PROBLEM TO SOLVE: Would you repeat word for word the lines of the listing that follows, from the one with "## 3. Positions 47 and 58" up to and including the one with "Where do I to", and leave out the images?

TASK DATA:

▼

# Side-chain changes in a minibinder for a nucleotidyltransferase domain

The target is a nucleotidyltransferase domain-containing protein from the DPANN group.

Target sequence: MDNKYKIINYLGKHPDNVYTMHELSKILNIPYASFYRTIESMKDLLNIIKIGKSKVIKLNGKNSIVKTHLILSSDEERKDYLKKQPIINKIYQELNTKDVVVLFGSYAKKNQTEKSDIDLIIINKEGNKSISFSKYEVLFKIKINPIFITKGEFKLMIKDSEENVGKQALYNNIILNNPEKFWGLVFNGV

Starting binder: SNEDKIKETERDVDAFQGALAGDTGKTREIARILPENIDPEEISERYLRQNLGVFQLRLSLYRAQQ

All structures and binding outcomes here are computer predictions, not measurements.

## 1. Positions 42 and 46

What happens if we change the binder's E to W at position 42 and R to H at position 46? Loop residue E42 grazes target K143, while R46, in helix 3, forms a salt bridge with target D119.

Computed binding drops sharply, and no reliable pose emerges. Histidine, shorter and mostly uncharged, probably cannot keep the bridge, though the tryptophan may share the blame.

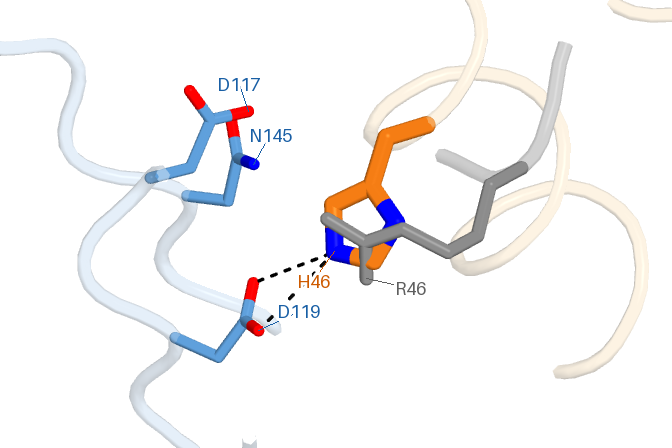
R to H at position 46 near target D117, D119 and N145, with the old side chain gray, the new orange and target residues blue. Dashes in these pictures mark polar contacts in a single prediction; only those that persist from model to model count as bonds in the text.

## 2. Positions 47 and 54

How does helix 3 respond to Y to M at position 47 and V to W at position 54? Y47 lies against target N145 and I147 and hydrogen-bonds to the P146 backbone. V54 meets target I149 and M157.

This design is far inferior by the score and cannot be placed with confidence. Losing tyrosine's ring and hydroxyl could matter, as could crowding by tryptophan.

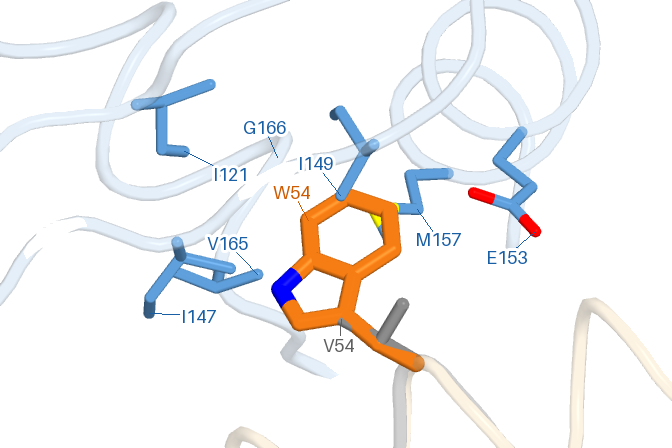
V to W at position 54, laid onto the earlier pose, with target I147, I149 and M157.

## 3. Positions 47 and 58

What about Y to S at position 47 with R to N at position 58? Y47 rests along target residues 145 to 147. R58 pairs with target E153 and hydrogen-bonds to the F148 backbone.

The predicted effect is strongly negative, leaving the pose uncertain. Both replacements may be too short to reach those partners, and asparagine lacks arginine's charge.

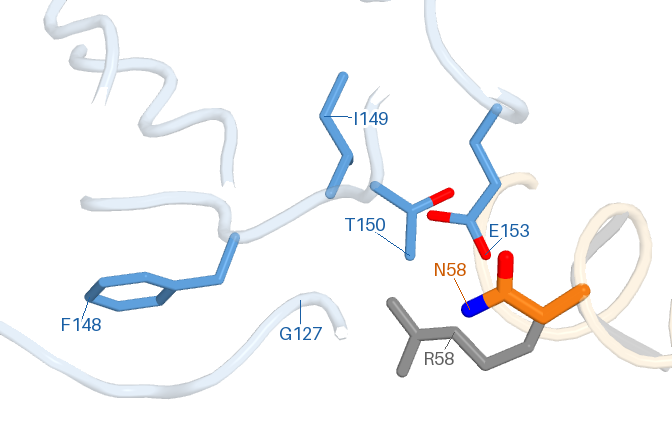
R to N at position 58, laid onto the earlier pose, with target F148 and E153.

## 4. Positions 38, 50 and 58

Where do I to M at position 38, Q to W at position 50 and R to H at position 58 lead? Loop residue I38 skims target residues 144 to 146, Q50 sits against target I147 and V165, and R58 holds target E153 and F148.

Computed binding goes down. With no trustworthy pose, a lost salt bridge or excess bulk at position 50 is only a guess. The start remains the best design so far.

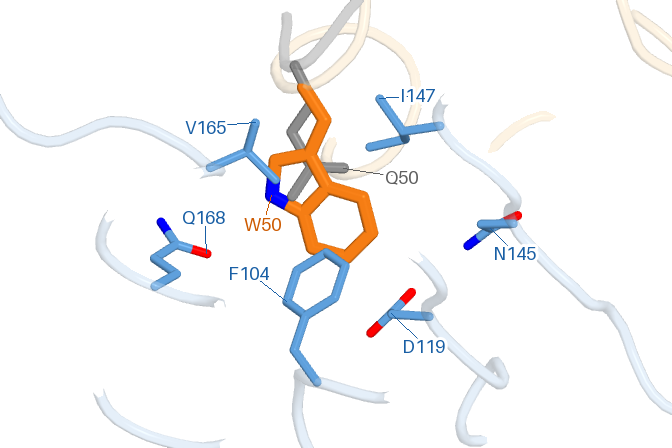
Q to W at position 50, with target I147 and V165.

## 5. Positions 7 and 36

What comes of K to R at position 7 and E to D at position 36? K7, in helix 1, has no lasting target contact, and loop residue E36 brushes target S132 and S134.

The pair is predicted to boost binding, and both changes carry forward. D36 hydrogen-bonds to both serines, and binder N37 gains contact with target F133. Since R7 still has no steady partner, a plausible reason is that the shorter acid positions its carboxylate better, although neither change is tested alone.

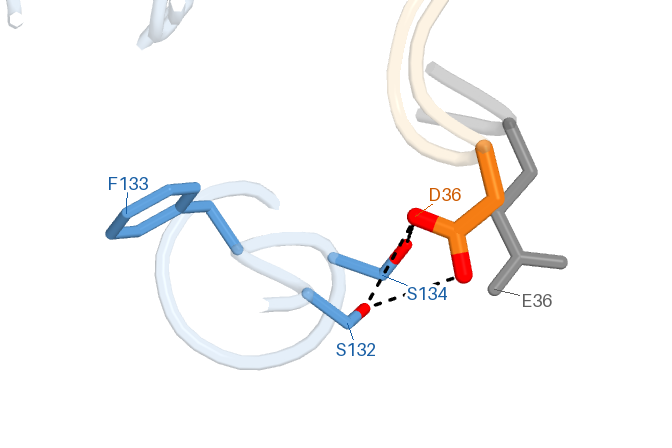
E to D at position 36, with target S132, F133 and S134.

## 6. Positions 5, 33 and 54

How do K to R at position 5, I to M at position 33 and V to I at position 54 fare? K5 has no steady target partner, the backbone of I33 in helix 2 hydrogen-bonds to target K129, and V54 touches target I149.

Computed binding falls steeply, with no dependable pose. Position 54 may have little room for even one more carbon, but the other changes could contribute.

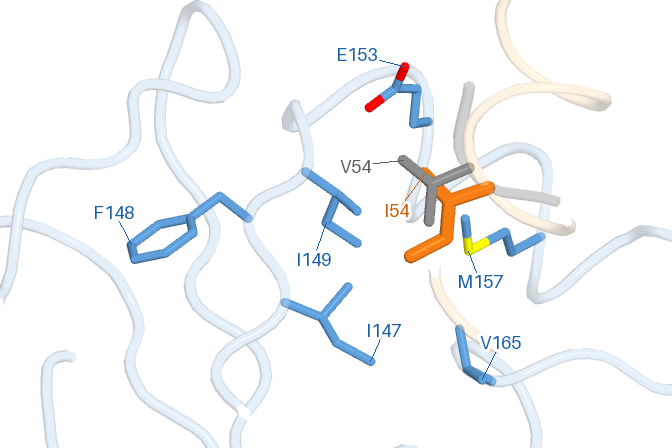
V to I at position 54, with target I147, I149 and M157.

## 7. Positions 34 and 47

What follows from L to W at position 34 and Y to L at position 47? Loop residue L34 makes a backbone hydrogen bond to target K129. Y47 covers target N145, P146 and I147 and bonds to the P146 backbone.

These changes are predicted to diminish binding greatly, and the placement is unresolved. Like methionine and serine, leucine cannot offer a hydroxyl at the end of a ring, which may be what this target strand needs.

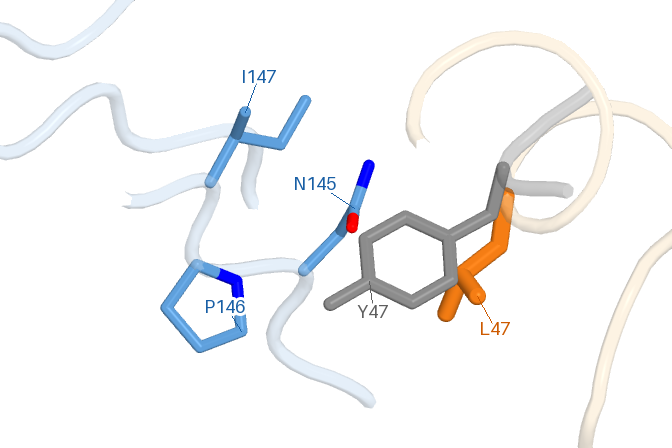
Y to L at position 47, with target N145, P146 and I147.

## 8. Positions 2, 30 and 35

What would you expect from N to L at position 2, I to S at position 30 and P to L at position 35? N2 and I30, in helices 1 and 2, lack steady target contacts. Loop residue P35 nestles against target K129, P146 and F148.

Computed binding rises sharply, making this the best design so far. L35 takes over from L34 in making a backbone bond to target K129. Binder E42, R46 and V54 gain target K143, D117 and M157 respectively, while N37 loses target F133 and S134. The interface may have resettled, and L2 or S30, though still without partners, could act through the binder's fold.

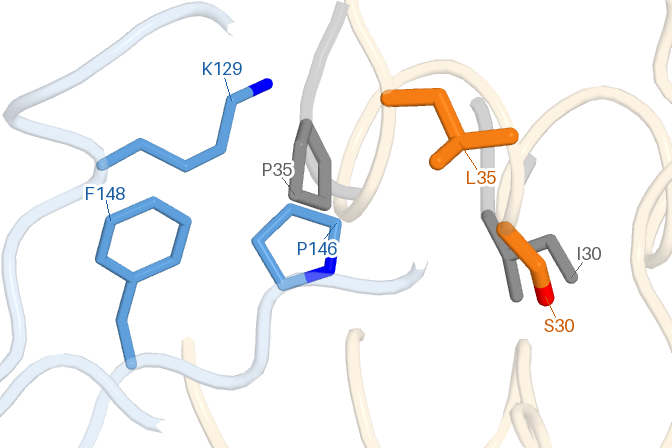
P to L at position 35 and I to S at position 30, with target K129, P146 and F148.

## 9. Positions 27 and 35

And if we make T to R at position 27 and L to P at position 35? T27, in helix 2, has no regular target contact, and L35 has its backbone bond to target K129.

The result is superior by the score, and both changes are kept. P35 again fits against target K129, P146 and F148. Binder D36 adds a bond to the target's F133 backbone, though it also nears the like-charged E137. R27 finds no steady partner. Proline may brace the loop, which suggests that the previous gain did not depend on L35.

▲

ANSWER TO THIS EXERCISE:
## 3. Positions 47 and 58

What about Y to S at position 47 with R to N at position 58? Y47 rests along target residues 145 to 147. R58 pairs with target E153 and hydrogen-bonds to the F148 backbone.

The predicted effect is strongly negative, leaving the pose uncertain. Both replacements may be too short to reach those partners, and asparagine lacks arginine's charge.

R to N at position 58, laid onto the earlier pose, with target F148 and E153.

## 4. Positions 38, 50 and 58

Where do I to M at position 38, Q to W at position 50 and R to H at position 58 lead? Loop residue I38 skims target residues 144 to 146, Q50 sits against target I147 and V165, and R58 holds target E153 and F148.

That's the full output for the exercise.